Students must display personal responsibility and autonomy in their pursuit of a college education. We do students no favor by pretending otherwise. These character traits are critical to a successful, fulfilling life. And yet many students come to college needing guidance, encouragement, advice, and direct instruction in how to transform their vague notions of career and life goals into concrete, demonstrable skills, knowledge, and credentials. Fortunately, they’ve come to the right place. At San Jacinto College, every decision we make revolves around student success. In formal meetings and around the water cooler, we actually say the words, “But how does this help students?” If it doesn’t, we don’t move forward with that plan. Even if it’s a really good plan. We stick to this litmus test on every level.

This laser focus means we are serious about all-hands-on-deck efforts to help students get to where they hope to go. From faculty on the front lines to technical support magicians who seem to be everywhere at once but with no discernible office space, all members of the college team have to support students wholeheartedly.

We have to own student success as a responsibility and a mission critical part of our job or it too easily becomes a trite marketing ploy—a bait and switch that claims we’ll all help students succeed but leaves actual individual students wandering empty hallways convincing themselves that maybe college was too much for them even before registering for classes. All of this downward spiral because they entered the confusing classroom wing of the admissions building added in 1972 instead of going directly to the advising office in another building and got lost. I wish this were an exaggeration. Just one encouraging word or one bit of directional assistance from someone who officially pushes pencils or pushes brooms could make the difference. And we have to be always at the ready regardless of our titles, degrees, position of importance, and longevity at the College. Otherwise, we aren’t living up to the promise we make when we encourage (cajole, urge, lovingly insist) that students trust us to make their aspirations of a better life true.

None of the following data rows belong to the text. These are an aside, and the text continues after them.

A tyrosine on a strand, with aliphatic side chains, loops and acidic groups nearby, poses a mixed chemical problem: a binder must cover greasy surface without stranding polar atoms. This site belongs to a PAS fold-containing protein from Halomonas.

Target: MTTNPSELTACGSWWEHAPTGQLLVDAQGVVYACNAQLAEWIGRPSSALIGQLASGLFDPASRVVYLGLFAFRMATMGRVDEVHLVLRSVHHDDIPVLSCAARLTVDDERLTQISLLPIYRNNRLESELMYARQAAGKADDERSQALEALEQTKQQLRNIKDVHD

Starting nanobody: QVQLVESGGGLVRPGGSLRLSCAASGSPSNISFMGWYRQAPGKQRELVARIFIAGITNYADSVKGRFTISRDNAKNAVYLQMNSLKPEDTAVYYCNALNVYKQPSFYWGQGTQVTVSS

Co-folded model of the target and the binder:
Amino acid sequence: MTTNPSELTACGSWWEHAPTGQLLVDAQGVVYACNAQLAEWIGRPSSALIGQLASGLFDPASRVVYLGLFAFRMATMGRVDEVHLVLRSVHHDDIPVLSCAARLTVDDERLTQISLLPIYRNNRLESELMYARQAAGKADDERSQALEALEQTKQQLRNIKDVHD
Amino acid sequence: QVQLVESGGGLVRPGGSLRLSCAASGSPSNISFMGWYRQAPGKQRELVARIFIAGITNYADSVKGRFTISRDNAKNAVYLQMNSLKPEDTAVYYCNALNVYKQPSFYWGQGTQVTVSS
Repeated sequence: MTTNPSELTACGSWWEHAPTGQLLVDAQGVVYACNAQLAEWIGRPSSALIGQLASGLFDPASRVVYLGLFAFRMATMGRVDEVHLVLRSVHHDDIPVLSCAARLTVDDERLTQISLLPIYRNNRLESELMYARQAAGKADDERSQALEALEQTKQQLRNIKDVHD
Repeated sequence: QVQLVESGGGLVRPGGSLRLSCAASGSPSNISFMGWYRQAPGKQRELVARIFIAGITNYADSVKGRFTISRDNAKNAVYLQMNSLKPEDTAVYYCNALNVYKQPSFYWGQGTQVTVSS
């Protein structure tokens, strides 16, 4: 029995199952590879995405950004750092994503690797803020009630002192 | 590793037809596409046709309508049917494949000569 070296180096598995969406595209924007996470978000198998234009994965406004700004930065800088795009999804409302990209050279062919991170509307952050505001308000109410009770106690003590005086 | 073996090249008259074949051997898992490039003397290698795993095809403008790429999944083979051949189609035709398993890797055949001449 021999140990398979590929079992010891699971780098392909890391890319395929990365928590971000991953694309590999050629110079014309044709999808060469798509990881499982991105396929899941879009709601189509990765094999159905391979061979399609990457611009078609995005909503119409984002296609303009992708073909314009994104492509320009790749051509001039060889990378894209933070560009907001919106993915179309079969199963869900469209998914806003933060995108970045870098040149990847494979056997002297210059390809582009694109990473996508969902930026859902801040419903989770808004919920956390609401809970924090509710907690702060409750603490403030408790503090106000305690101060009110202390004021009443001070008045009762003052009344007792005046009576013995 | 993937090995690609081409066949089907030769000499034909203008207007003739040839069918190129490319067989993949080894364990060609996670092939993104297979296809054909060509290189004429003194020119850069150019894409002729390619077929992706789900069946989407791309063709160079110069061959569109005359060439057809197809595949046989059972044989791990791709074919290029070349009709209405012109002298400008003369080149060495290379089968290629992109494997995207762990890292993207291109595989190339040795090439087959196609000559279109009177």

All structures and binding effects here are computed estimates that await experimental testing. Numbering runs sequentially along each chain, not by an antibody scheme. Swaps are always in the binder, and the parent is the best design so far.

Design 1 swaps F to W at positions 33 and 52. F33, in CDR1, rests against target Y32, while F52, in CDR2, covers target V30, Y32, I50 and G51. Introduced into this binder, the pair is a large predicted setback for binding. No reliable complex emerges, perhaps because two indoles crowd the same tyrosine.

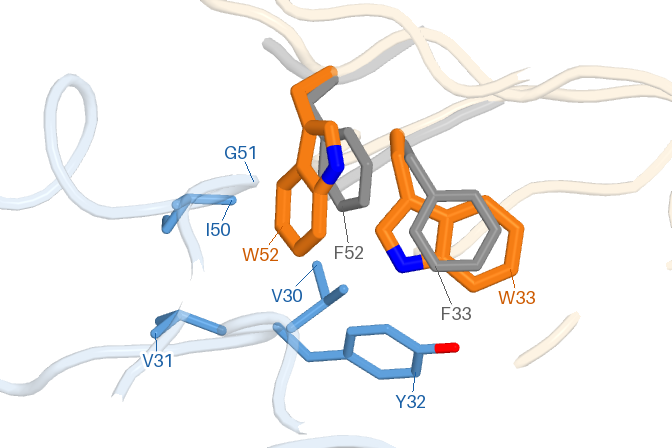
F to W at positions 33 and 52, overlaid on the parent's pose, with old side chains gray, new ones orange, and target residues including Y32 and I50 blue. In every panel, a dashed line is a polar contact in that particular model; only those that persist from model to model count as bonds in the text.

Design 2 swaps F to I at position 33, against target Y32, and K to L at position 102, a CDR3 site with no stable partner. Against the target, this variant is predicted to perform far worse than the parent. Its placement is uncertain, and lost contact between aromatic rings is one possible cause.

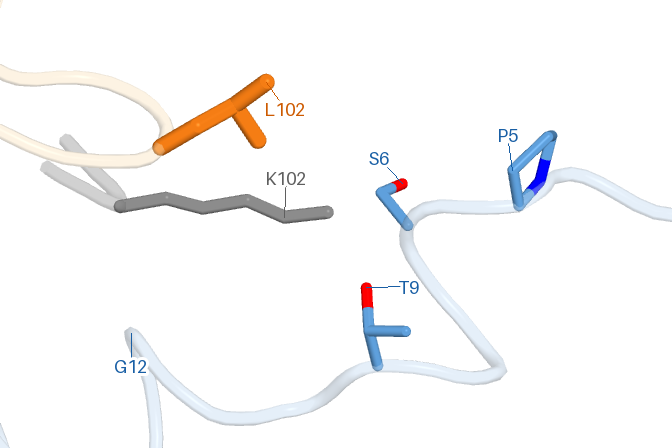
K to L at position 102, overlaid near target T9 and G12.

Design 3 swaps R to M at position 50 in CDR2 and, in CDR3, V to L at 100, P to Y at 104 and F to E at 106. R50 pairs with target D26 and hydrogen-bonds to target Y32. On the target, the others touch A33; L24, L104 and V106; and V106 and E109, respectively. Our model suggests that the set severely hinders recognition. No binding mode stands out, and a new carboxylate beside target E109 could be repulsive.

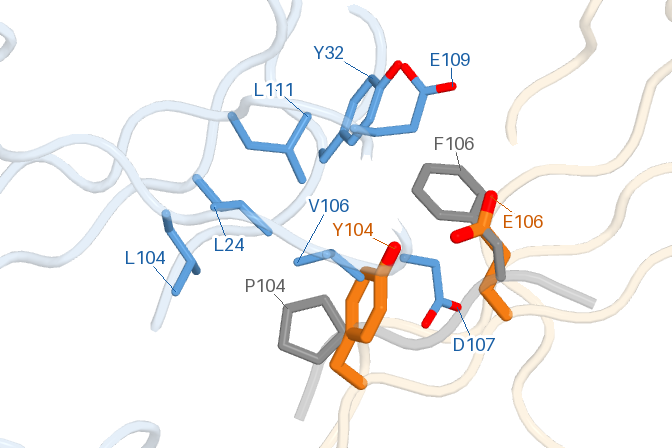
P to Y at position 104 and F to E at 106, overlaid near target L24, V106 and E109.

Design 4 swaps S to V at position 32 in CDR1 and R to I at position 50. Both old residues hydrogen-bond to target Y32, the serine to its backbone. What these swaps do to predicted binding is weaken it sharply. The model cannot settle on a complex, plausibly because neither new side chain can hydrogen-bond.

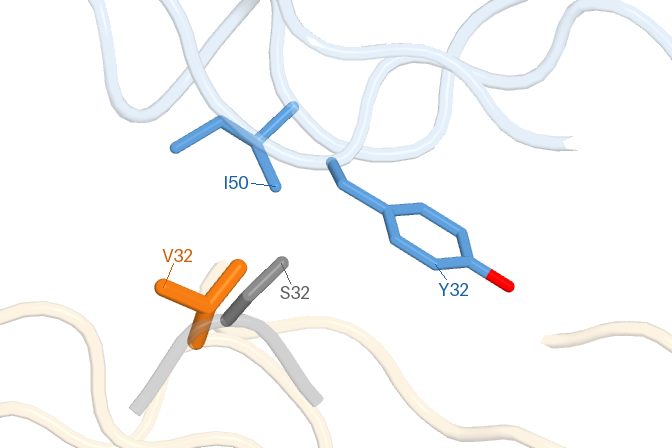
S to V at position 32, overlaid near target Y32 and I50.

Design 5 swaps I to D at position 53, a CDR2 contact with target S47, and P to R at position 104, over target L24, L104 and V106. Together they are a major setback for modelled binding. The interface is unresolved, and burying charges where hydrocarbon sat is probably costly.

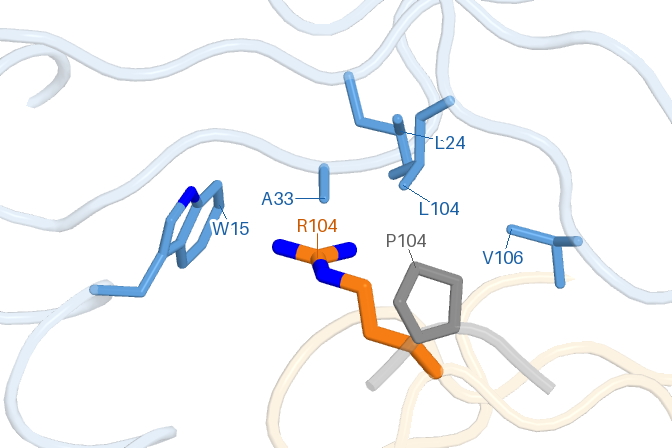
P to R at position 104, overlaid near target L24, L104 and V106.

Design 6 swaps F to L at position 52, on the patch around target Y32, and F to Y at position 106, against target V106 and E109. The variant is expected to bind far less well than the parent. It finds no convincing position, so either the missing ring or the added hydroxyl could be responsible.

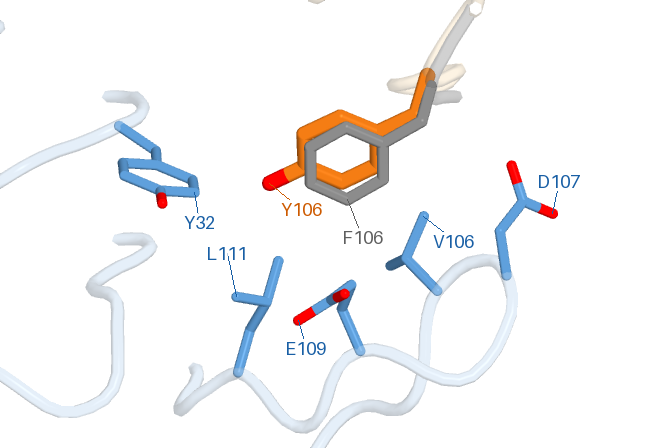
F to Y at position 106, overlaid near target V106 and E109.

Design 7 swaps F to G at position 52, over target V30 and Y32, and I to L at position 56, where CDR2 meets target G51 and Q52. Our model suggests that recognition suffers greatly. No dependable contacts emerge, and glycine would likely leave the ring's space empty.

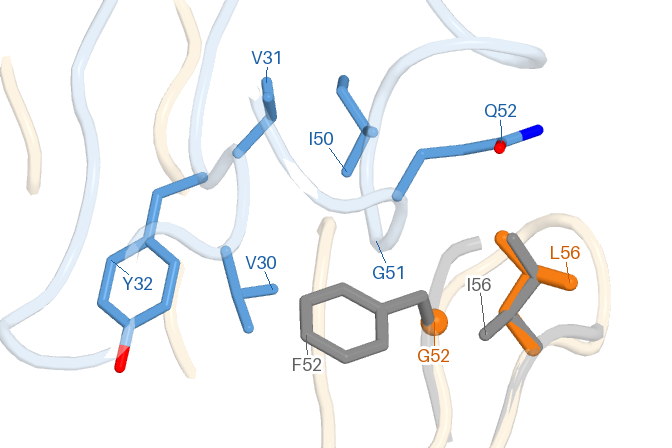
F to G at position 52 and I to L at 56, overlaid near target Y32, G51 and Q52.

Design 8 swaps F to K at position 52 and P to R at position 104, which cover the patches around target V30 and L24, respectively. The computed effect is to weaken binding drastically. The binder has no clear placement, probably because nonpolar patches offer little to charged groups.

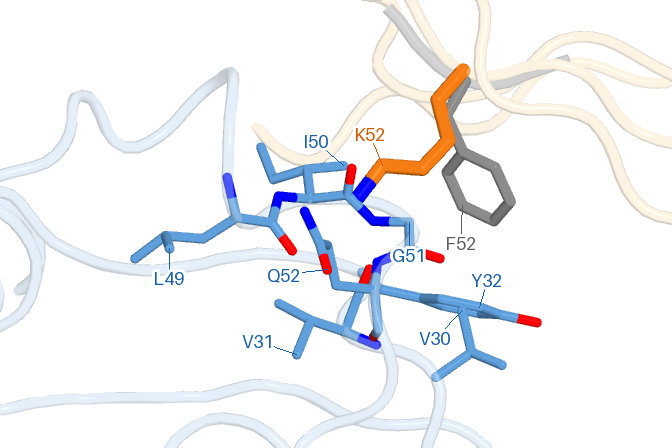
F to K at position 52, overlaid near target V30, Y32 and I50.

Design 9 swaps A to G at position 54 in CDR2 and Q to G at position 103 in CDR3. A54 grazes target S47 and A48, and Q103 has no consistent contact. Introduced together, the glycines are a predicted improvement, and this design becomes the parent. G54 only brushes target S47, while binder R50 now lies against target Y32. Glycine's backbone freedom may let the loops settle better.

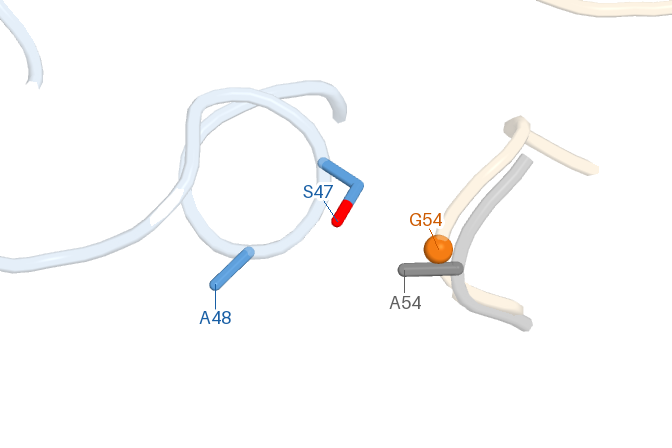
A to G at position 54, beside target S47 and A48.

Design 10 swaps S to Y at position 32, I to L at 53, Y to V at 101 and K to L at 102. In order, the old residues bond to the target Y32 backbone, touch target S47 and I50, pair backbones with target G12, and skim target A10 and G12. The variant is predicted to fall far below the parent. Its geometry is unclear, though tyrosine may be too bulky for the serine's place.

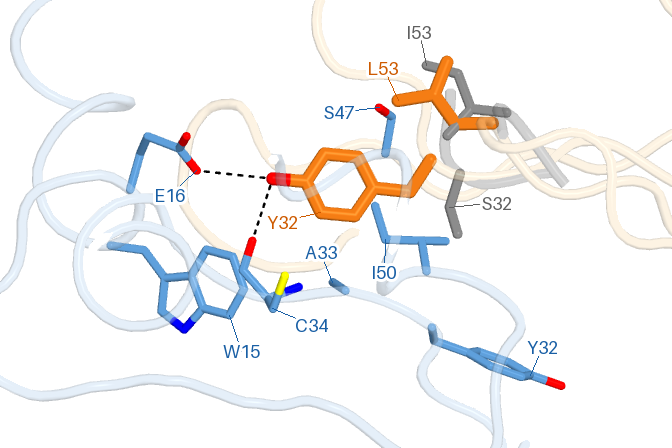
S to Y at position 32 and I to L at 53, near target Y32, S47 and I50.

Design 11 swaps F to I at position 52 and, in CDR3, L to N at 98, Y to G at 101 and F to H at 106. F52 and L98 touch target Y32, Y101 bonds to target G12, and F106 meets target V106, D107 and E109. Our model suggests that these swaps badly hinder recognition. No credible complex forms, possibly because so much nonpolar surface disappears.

Sometimes promoting student success means attending a campus theatrical performance on a Sunday. Or sitting on exasperatingly hard bleachers to cheer the volleyball team on a Tuesday evening. Or traveling to present a professional paper at a conference during spring break. Or recruiting potential students or faculty members in the grocery store checkout line when someone asks about your college T-shirt. Or working four more problems with the student who can’t seem to understand. Or even just making eye contact. It is impossible to know exactly what will help every student, so we have to keep believing, supporting, and challenging them. That’s how we do student success; it’s more an art than a science.

Never has matching the untapped potential of future and current college students with the vast resources of the community college been more important than now. We don’t have to wait for tragedies such as hurricanes or shootings to reveal our best renditions of ourselves. When dedicated faculty and administrators proclaim, “I am student success,” the possibilities are limitless.

Dr. Ann M. Pearson is Assistant Director of the Center for Excellence in Teaching and Learning at San Jacinto College (TX), where she’s currently working with Accreditation & Assessment. She was an English faculty member for 25 years, with 7 of those at SJC. She occasionally returns to the SJC English Department as an adjunct faculty member.